Interment was at Yarrow Cemetery.
The Bethel Girls' Home located in Vancouver; B.C. was founded in 1931 by young Mennonite women who came to the city to work in domestic service. By June 1931, the Conference of the Mennonite Brethren Churches assumed control, although rent and other expenses were paid by the women using the home. The need for such a home was felt particularly by Mennonite families who needed to pay the travel debt to the Canadian Pacific Railway for their journey from Russia in the 1920s. Large numbers of young Mennonite women traveled from parts of British Columbia, Alberta. Saskatchewan and Manitoba into the city in search of employment. In 1937 the home at 6363 Windsor Street was purchased along with the adjacent lot with funds raised primarily by the women along with some church assistance, and the home was placed under the jurisdiction of the City Missions Committee. Due to the size and age of the house, the property on Windsor Street was sold and a house at 545 East 49th Avenue was purchased in 1943.
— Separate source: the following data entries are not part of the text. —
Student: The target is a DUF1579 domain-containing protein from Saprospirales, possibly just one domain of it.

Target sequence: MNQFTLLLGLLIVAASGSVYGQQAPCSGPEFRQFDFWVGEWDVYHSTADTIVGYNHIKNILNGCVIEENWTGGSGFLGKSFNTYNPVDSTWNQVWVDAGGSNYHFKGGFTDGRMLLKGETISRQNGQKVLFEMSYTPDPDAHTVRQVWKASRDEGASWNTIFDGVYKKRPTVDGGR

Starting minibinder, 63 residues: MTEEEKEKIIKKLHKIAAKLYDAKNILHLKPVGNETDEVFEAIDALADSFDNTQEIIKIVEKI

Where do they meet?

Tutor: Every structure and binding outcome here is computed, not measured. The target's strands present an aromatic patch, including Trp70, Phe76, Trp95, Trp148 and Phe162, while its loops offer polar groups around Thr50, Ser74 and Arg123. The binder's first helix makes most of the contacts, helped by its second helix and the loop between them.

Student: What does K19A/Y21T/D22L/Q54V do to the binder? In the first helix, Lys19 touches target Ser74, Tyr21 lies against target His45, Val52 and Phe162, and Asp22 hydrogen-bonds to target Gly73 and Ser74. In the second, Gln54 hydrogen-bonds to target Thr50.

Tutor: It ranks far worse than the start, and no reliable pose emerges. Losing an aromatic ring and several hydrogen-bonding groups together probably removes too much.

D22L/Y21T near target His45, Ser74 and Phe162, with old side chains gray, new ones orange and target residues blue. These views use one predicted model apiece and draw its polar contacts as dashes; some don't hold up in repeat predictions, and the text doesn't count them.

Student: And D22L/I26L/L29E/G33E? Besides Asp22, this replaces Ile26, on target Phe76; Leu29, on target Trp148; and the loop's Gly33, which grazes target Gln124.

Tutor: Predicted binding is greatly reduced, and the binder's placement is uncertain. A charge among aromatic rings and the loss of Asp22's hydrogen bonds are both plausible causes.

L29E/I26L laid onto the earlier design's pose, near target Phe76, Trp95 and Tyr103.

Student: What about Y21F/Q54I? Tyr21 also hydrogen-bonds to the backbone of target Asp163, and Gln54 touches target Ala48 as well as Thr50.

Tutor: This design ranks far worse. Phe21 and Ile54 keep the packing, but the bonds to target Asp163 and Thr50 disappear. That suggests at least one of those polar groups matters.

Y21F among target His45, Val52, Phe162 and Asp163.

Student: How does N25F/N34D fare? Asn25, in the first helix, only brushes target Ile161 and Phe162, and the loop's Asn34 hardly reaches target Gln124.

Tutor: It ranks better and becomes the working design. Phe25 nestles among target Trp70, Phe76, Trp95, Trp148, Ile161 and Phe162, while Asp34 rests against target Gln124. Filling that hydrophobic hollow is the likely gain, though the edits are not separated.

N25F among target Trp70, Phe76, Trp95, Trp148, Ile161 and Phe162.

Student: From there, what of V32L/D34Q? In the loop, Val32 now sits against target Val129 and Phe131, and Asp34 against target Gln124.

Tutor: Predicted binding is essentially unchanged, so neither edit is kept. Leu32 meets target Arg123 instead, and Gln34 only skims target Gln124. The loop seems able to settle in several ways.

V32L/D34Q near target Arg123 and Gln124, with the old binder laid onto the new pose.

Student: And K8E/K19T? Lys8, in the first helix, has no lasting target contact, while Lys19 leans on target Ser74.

At first about 50 girls visited the home regularly. The numbers increased during a new wave of immigration in the later 1940s. During the home’s peak in 1956, minutes of meetings record that 350 young Mennonite women were matched with 1,700 employers. Matrons provided the girls with physical support, spiritual care and moral guidance. On Thursdays, when the girls had a half-day off, they gathered in the home, shared bag lunches and tea, exchanged their experiences, and received additional religious instruction from ministers of the City Missions Committee of the Mennonite Brethren Conference.
Matrons included Elizabeth Rabsch (1930-1931), Olga Berg (1931), Mary Thiessen (1936-1942), Katharina "Tina" Lepp (1935-1946), Susie Warkentin (1941-1945), Tina Goossen (1942-1945), Sarah Wiens (1944-1961), Tina Thiessen Krause (1947), Betty Esau (1948-1956), and Elsa Isaak Kasper (1957-1960).
The Bethel Girls' Home of Vancouver met a great need for the young Mennonite domestic workers for 30 years. In 1961, the Conference closed the home, and it became a university student residence.